ReplyThanks Rob, I am honoured by your presence on my humble interview post and your profile pic. Let me know if Black Marketing can help you too!
ReplyThere is a lot of trouble that people go through to put together an opinion or post for Mumbrella or LinkedIn for that matter. My question is, why disparage it in such a totalitarian manner. If you do so, adopting the tonality that some of the comments here have chosen to, you will never be able to enter the debate in a constructive manner. The only thing that will not advance is your own body of knowledge as a consequence.

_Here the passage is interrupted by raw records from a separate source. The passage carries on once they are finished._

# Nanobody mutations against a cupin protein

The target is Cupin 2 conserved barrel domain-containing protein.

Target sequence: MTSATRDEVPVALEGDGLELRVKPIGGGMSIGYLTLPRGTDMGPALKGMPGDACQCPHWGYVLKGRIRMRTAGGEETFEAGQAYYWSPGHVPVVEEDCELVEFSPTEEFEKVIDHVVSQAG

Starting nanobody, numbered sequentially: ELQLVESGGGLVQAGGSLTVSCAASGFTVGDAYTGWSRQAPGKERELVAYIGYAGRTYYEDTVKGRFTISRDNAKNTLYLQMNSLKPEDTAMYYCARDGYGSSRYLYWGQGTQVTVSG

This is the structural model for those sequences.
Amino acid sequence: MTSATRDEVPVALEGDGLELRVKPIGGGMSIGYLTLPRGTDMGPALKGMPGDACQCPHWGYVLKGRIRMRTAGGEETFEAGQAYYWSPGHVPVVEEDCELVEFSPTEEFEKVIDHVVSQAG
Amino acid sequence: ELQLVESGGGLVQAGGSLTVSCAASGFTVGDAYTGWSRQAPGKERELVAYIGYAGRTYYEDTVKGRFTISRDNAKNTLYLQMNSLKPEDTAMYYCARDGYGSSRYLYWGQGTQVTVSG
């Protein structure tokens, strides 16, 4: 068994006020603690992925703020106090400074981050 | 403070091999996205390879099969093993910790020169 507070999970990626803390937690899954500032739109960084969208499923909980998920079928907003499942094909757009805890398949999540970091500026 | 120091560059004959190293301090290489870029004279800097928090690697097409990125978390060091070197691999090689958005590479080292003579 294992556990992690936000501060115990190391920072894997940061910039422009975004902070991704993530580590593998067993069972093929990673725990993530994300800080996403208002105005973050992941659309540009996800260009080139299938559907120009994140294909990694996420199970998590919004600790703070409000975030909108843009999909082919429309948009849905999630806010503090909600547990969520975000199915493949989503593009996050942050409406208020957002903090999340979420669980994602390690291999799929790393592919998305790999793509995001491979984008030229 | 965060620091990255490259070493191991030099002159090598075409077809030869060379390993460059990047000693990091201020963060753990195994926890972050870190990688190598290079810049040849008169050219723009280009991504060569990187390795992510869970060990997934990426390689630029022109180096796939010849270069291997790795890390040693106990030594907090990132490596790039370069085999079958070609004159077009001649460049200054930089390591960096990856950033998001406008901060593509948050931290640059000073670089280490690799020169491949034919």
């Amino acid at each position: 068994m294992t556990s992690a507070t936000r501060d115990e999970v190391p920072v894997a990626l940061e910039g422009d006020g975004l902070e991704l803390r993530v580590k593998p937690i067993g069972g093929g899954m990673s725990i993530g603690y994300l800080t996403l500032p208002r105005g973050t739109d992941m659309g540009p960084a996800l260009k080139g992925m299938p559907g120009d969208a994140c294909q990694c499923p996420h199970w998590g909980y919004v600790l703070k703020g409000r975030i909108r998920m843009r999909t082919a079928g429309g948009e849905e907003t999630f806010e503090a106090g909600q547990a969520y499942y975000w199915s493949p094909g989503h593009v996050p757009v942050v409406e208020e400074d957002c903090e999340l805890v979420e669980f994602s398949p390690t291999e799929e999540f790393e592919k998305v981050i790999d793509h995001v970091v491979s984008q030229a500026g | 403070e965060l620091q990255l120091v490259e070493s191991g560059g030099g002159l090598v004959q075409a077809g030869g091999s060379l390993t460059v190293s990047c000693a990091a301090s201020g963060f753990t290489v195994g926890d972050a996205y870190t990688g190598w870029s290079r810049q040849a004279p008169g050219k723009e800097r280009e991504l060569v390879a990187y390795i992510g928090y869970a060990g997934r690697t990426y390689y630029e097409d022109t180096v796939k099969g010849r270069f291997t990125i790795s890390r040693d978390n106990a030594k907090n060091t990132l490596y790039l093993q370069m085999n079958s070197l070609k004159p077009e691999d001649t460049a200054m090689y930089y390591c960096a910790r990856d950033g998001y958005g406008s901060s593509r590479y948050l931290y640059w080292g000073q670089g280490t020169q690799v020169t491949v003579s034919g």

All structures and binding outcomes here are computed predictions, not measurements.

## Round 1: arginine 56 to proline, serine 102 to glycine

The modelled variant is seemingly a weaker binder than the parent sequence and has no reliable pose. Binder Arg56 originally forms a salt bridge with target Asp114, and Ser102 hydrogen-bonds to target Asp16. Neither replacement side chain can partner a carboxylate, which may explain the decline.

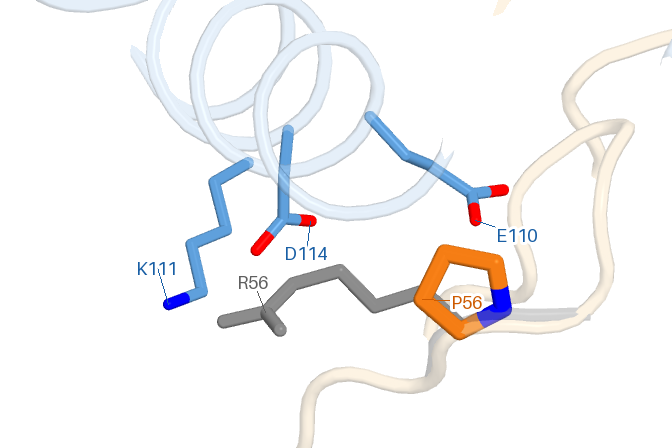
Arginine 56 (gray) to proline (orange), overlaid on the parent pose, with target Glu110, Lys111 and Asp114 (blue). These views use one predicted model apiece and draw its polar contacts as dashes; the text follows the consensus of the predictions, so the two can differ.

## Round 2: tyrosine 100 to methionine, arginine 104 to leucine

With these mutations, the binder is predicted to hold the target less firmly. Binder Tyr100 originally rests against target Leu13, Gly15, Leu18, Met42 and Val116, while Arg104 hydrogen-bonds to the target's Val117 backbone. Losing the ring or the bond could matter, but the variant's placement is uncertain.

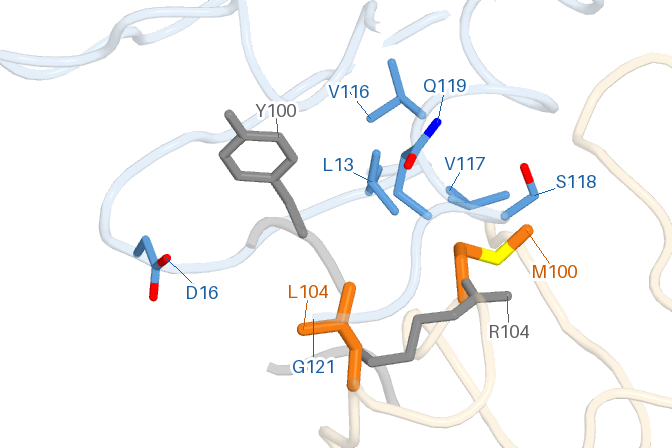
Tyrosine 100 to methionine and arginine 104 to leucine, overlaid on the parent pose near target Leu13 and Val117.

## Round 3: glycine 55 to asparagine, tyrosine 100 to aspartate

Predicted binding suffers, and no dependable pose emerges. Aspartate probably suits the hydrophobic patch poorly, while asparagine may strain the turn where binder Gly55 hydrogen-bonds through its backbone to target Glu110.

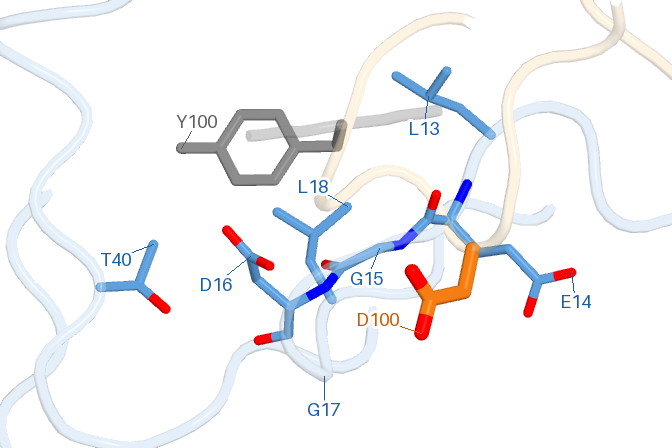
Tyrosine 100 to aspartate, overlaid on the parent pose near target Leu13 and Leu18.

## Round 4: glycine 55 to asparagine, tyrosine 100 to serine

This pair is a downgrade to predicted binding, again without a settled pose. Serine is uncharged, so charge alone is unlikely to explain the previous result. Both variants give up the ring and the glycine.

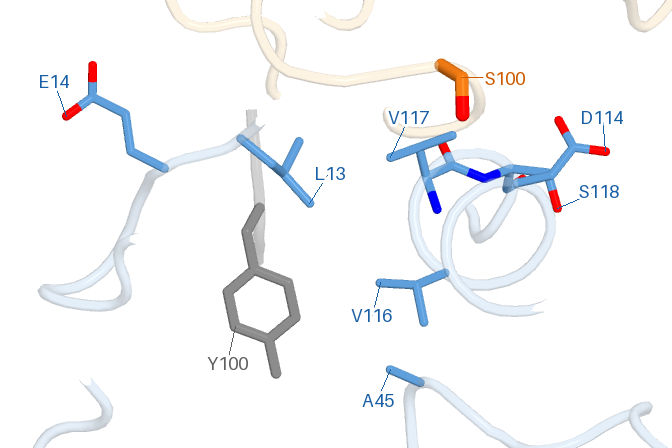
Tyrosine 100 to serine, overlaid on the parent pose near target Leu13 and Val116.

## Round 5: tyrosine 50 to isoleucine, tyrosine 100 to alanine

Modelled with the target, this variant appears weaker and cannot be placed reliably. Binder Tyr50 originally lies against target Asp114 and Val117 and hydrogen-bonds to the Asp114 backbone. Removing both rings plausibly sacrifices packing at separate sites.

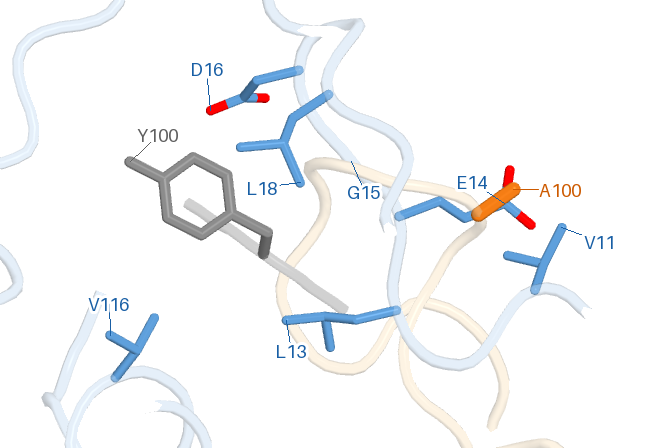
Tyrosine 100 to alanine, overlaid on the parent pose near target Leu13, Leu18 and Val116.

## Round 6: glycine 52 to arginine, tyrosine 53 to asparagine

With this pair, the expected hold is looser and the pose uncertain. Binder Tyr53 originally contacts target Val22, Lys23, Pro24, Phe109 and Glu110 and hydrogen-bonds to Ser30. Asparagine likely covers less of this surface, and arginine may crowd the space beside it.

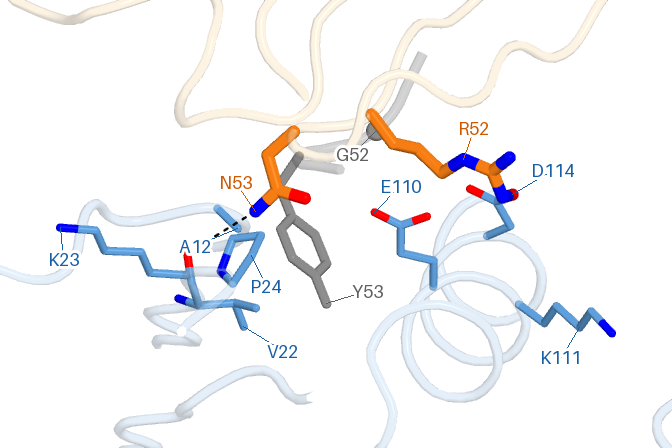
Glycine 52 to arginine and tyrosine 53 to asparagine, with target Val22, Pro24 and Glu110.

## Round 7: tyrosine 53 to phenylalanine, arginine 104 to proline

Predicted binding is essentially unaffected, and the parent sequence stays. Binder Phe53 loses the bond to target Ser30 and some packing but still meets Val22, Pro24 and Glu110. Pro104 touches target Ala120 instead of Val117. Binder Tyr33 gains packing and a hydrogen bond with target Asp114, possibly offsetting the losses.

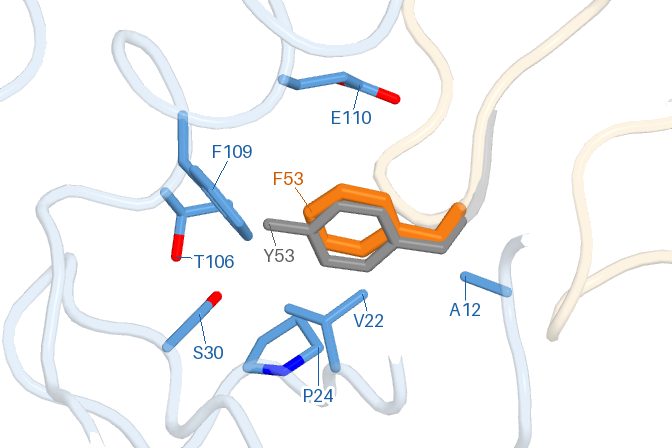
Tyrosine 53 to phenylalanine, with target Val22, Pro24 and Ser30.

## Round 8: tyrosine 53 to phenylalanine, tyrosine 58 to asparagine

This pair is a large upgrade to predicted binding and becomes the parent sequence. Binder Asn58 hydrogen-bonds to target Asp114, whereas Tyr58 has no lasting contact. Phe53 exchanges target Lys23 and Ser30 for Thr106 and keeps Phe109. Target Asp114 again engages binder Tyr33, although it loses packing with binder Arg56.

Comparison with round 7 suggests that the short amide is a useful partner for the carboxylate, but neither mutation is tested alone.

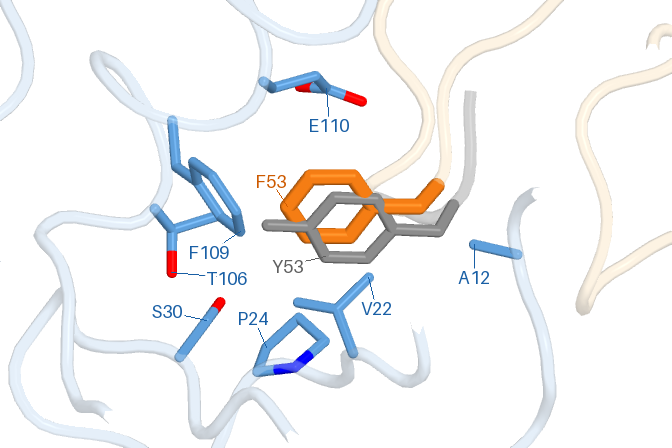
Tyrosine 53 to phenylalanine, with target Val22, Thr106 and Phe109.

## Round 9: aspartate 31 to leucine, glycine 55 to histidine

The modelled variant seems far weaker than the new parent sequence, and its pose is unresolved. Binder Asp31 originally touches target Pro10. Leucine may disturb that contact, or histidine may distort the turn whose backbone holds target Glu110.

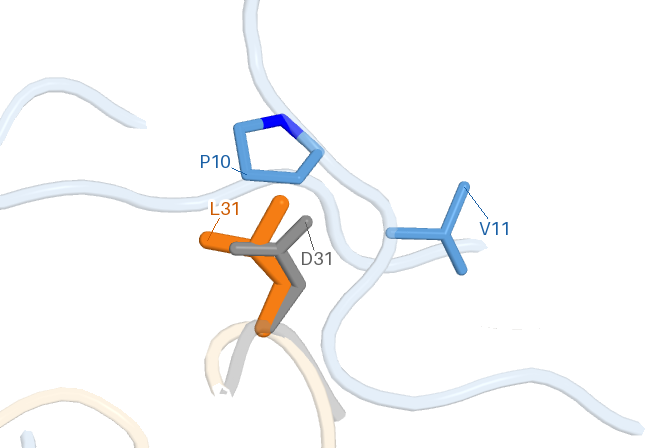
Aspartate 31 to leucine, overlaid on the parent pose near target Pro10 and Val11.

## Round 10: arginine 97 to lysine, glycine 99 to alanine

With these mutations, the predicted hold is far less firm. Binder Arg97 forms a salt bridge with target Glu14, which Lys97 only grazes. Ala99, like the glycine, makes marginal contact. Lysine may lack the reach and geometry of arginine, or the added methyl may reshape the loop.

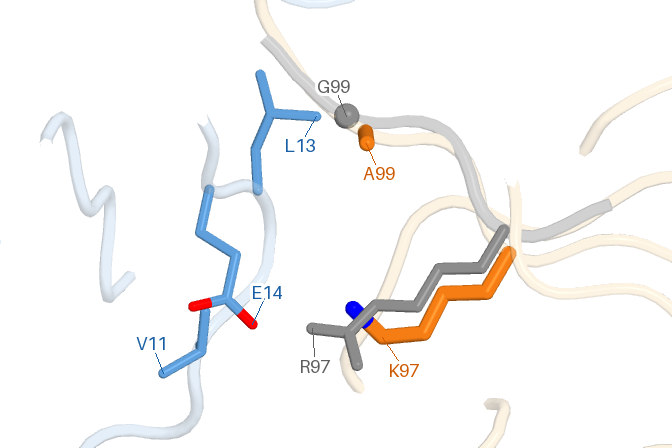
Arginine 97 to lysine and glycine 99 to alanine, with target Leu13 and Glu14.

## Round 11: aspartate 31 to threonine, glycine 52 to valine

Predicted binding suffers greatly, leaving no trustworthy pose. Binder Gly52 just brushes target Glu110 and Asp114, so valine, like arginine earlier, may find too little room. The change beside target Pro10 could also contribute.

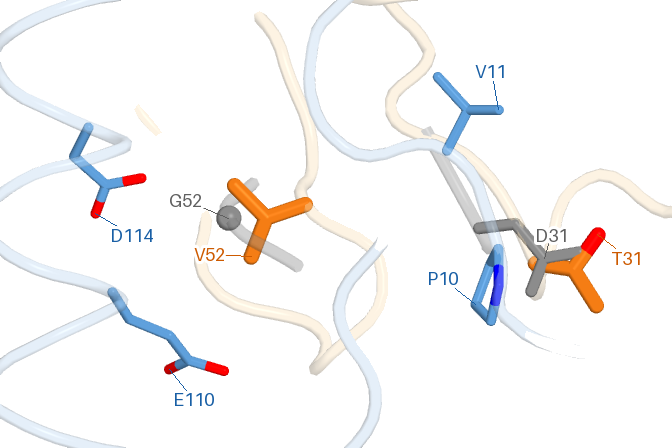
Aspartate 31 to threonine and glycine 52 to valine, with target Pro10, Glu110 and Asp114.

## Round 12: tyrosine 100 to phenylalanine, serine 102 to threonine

While everyone is entitled to their own opinion, I feel that Self Praise has chosen to express theirs in a fairly unnecessary manner. I do think Self Praise has a point when Self Praise says that savvy employers discount LinkedIn profiles by half. However that only strengthens Chris’ case and amplifies the need for the services his new endeavour offers.
To be fair to the debate, and the people in it, Self Praise should also reveal his identity – anonymity is one of the things that allow us to be less thoughtful and measured in our response to others. If LinkedIn is for losers, well then WPP’s Martin Sorrell is one, as is Peter Brabek-Letmathe Global CEO of Nestle and Tesla’s Elon Musk.
My LinkedIn profile sucks. I haven’t had the time or patience to think about it. I might just get the help of Chris to help me do that.
ReplyThank you for your support and kind words Patrick, you are so true in what you say.
I also agree that there should be no anonymous posters, why remain anonymous? What do you have to hide?